The plasma device I was working on uses a technique known as SDBD (Surface Dielectric Barrier Discharge), which uses a high voltage source to generate plasma which can be used to produce ozone and nitrogen dioxide, which are gases used to treat water and organic compounds on an industrial scale. I operated the experiment on my own and would report my findings back to my supervisor daily, and present and analyse the data using the high-level coding language MATLAB. It was a tricky task, but we were able to gather enough data to produce a research paper on our findings, on which I will be an author. To be an author on a public research paper as an undergraduate would be incredibly exciting and quite rare, so I am hoping we manage to gather the evidence to submit it to journals in the next few months.
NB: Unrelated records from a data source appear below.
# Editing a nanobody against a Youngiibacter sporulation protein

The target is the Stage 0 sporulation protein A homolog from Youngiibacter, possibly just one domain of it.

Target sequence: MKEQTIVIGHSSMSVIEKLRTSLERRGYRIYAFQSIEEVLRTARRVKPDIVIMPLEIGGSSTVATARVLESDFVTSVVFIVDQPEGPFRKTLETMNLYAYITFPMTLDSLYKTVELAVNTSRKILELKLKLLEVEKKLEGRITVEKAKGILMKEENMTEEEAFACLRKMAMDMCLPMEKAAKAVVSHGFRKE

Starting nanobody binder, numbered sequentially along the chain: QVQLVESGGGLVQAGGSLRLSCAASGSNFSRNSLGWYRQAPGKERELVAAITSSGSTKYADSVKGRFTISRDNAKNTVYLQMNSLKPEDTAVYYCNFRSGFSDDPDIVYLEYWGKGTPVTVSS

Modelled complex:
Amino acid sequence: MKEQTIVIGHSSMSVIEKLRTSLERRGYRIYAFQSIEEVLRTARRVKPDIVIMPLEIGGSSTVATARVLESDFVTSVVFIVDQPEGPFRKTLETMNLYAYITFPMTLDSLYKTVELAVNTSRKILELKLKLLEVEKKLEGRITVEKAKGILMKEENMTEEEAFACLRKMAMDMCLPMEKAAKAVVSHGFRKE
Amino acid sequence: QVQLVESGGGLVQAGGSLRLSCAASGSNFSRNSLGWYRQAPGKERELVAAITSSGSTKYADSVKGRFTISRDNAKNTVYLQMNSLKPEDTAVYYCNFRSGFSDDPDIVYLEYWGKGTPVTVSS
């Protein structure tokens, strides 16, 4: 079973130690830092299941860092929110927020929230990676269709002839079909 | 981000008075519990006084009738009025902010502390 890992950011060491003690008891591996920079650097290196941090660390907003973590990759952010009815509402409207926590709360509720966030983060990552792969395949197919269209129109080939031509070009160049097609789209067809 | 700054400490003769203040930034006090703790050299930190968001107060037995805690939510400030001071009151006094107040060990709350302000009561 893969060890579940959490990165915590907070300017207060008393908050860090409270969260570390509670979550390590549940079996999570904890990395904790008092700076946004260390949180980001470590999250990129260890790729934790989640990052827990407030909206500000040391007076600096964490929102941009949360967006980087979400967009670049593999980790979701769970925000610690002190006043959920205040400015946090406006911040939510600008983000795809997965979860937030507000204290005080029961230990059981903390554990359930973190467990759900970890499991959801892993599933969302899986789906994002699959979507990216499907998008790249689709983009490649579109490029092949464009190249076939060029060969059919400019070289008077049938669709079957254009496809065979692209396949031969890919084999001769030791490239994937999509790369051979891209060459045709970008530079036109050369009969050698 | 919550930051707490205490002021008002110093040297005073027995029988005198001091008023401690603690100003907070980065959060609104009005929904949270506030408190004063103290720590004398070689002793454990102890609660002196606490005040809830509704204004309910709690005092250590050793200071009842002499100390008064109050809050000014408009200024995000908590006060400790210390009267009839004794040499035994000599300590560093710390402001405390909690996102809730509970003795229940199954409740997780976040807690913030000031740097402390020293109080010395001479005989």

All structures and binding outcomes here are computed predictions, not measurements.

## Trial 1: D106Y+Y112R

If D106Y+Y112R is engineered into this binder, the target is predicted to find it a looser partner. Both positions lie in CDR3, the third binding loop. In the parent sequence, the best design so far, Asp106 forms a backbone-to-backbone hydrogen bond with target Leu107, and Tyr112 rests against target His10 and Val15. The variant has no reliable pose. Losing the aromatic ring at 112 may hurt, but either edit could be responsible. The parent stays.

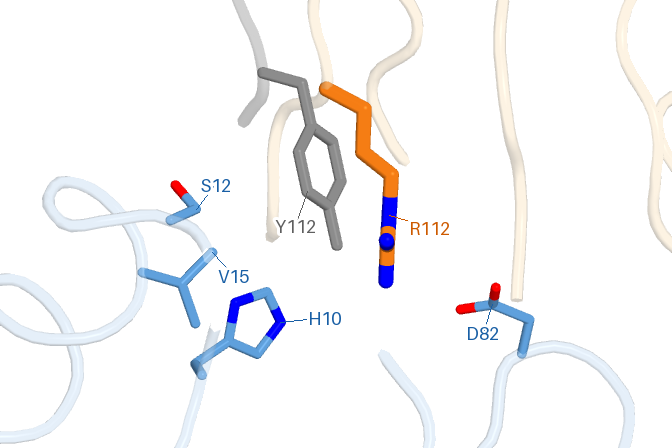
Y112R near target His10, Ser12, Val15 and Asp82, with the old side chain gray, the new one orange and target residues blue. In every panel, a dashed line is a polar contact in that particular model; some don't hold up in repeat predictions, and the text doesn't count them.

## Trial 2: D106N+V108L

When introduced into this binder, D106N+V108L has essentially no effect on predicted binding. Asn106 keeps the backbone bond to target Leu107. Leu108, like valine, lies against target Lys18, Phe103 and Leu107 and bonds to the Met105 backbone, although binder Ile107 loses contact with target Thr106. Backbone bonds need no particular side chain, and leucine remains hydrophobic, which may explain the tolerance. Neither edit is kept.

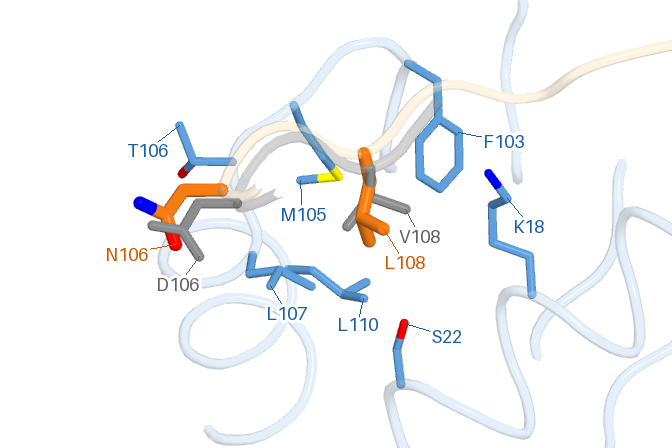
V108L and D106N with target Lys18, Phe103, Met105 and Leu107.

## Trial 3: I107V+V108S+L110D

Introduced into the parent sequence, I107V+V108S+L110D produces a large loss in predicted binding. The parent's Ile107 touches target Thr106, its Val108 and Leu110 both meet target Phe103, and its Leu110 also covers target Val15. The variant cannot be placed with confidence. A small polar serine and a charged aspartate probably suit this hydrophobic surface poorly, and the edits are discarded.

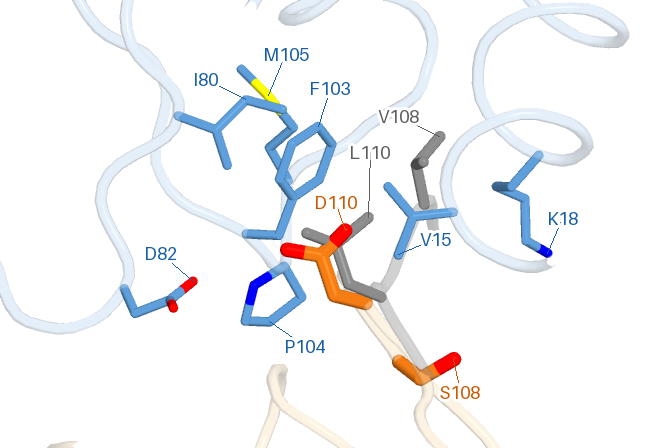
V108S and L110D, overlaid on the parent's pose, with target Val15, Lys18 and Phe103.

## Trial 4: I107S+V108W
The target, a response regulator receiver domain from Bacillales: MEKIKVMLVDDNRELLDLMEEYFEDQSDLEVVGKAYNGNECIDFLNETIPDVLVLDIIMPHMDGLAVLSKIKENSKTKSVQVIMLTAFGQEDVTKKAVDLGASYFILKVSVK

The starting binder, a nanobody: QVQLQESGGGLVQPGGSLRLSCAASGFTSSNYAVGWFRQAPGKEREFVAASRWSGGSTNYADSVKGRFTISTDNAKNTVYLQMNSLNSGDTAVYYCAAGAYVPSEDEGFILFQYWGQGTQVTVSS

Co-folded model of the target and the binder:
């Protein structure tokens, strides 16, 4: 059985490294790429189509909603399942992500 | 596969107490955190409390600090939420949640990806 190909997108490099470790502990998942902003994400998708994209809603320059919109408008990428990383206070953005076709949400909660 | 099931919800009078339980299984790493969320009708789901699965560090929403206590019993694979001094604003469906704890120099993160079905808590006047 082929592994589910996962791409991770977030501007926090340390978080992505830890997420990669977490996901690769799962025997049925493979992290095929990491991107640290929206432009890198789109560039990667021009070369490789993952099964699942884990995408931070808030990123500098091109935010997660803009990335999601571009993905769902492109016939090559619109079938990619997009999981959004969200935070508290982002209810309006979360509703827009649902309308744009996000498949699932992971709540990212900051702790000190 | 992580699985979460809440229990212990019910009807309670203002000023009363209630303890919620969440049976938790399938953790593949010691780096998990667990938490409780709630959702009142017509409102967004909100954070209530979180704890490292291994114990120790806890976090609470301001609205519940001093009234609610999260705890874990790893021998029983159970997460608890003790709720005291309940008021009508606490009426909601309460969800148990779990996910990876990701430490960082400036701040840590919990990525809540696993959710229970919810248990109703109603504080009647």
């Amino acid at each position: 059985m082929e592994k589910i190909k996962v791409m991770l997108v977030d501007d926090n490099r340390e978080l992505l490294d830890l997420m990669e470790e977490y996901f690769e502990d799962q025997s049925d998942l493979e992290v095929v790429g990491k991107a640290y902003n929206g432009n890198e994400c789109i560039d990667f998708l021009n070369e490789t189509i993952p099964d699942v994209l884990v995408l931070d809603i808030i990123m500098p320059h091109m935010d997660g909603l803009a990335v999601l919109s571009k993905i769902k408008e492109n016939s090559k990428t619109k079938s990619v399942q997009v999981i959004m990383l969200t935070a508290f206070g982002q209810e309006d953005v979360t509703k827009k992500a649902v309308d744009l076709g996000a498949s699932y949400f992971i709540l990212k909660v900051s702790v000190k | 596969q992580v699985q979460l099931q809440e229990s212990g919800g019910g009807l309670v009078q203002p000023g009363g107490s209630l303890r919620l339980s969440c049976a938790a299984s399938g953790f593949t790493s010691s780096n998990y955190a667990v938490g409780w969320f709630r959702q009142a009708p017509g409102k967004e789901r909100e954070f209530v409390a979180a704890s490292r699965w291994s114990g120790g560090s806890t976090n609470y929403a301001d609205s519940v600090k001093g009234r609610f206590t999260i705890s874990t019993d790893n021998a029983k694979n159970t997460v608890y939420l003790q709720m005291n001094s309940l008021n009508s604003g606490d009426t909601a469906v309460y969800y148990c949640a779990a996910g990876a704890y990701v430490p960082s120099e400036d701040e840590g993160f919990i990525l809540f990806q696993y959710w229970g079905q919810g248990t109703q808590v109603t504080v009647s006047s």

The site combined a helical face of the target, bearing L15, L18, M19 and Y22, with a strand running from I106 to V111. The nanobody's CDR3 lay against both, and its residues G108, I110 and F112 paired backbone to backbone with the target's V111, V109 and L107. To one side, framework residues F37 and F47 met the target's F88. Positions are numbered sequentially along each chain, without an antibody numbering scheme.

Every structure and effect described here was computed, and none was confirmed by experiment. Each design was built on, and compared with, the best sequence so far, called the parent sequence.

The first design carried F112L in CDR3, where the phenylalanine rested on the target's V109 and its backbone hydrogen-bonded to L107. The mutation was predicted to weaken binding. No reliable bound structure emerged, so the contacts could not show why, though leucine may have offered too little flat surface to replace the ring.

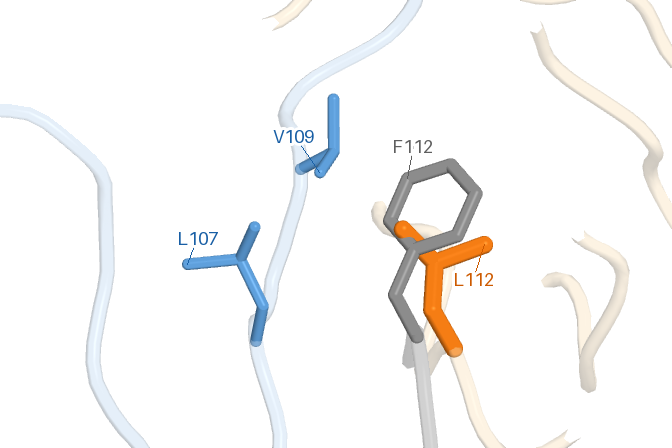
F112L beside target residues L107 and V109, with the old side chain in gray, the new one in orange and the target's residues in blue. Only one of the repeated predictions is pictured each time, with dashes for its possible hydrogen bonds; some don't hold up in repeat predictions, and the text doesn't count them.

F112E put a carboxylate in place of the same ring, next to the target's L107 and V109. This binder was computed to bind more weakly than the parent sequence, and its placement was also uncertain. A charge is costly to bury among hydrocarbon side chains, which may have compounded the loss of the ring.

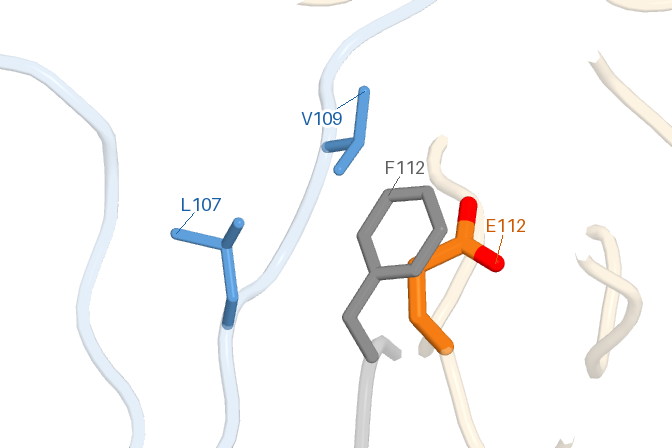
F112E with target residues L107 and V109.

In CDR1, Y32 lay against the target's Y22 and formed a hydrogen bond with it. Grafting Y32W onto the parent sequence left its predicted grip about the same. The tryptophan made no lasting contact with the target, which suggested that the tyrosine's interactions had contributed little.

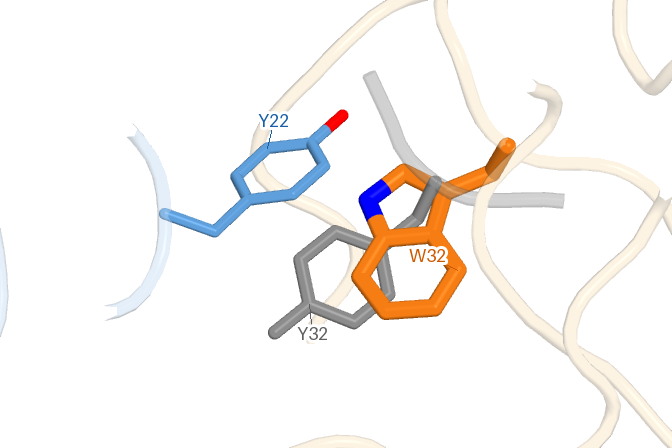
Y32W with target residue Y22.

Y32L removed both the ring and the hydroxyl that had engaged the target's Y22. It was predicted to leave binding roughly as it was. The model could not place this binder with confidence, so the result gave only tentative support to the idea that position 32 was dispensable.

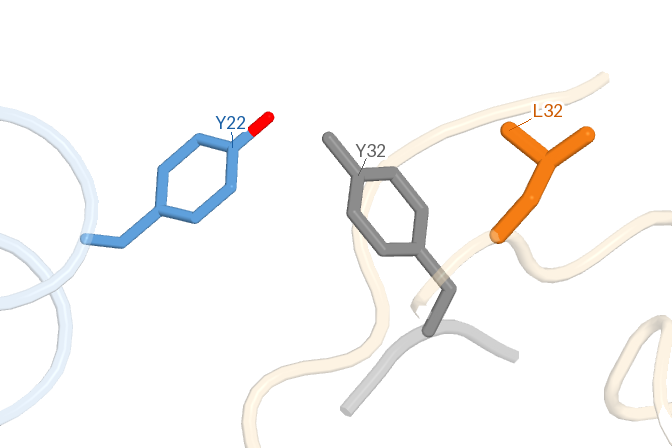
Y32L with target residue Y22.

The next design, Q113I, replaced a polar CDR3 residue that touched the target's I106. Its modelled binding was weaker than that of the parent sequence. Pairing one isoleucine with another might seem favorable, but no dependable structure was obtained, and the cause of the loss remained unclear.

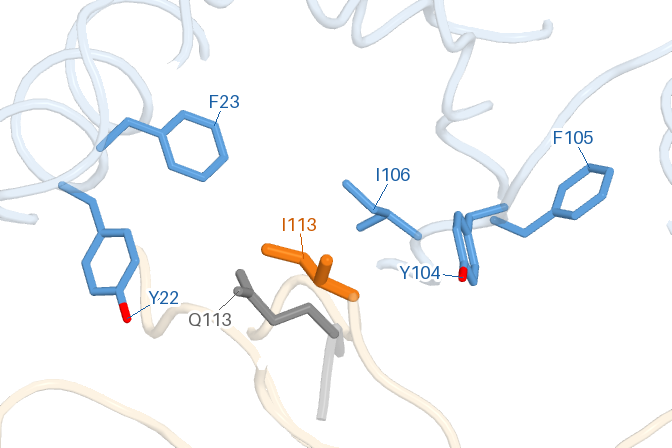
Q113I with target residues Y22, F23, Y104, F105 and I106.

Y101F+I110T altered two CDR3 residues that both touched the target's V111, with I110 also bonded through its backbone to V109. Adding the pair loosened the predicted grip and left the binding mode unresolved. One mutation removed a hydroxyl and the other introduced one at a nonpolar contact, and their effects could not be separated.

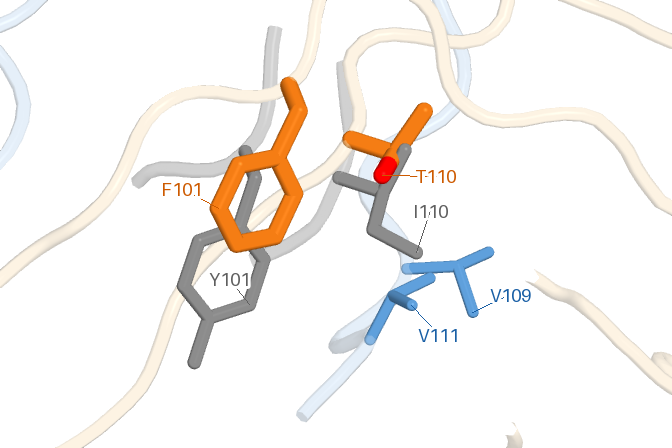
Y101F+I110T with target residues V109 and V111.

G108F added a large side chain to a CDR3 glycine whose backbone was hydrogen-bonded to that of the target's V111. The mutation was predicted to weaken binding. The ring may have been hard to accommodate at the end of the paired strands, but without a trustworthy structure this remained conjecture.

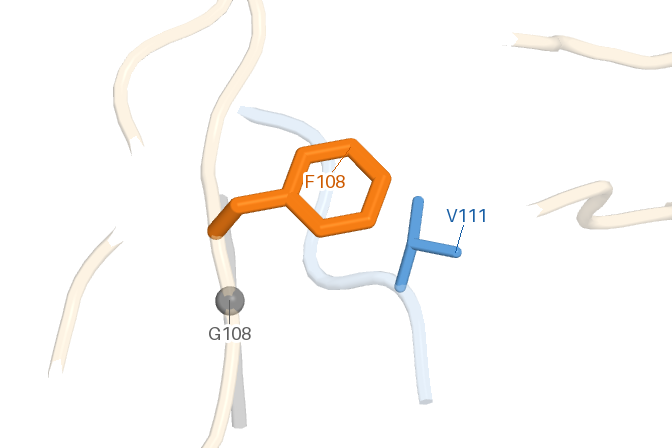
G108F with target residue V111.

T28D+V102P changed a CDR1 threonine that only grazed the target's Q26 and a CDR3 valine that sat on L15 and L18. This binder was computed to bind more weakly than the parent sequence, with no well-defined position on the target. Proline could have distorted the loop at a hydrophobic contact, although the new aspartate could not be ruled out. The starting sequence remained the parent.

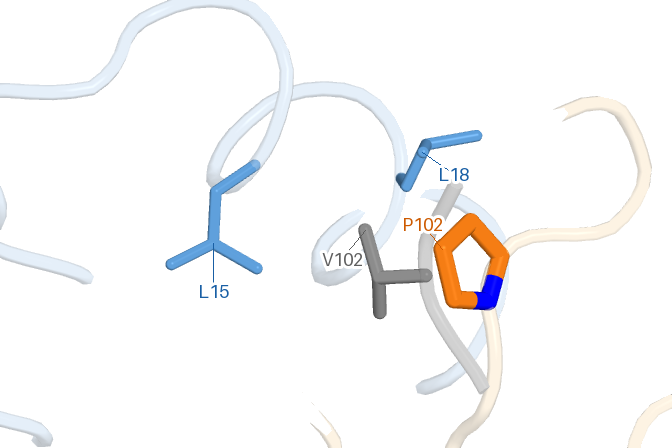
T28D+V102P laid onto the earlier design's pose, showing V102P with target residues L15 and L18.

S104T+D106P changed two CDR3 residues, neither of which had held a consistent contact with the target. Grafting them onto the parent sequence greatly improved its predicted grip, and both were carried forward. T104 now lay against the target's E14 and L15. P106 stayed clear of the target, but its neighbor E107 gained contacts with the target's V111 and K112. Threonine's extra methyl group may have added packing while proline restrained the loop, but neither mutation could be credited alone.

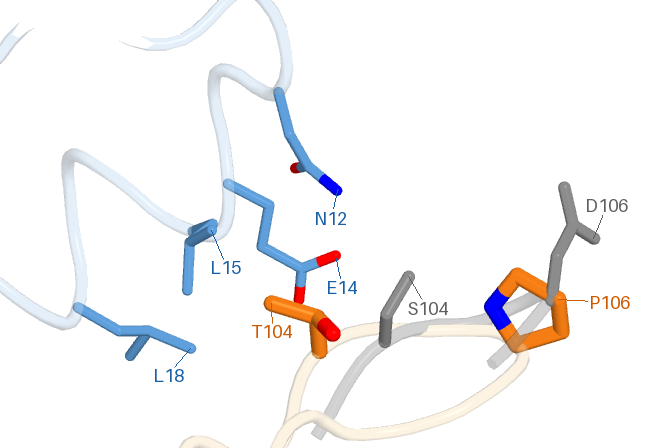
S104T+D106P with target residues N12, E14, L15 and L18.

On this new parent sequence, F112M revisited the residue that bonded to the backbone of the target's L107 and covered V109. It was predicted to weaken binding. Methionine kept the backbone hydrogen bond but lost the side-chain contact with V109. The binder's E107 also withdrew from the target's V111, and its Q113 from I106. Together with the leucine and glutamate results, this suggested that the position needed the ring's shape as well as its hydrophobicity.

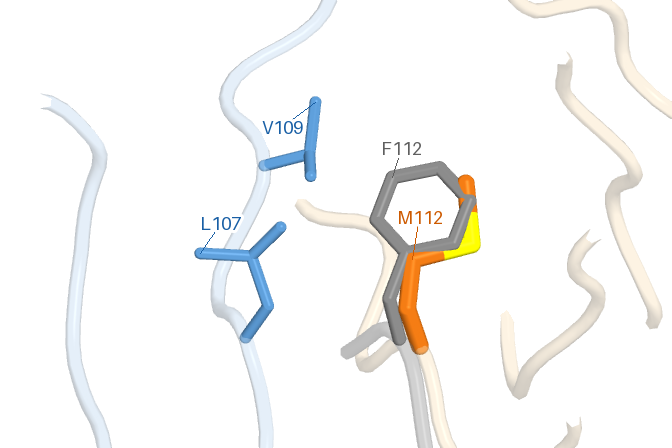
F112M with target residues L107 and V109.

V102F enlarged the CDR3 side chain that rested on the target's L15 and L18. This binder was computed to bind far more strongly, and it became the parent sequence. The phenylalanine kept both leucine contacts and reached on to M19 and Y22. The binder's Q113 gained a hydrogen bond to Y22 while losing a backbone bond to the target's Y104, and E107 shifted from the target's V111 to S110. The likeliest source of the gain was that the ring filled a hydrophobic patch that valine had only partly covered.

My trip wasn’t all work and no play - my team - pictured below - was very social, and it was brilliant to be able to work with two other women in science, which is quite uncommon in physics and engineering, especially at doctoral and post-doctoral level. In my physics degree at Oxford, I’m one of only about 25 women in a year of 180, so I’m used to feeling in a minority, but it was great to have some inspiring female role models in Bologna. The lab group introduced me to Bologna’s amazing food and drink, we drank lots of espresso, and even played volleyball together!
While I worked long hours in the lab, I had evenings and weekends off, and made the most of being in such an amazing city. I made friends from all over the world – from Russia to Syria to Chile and the USA. I communicated in a combination of English, Spanish, French and Italian – which improved greatly throughout the trip. I really enjoyed being pushed to speak languages other than English and finding common ground with people from all different countries – I very quickly got over my embarrassment about not being fluent and managed to have conversations successfully.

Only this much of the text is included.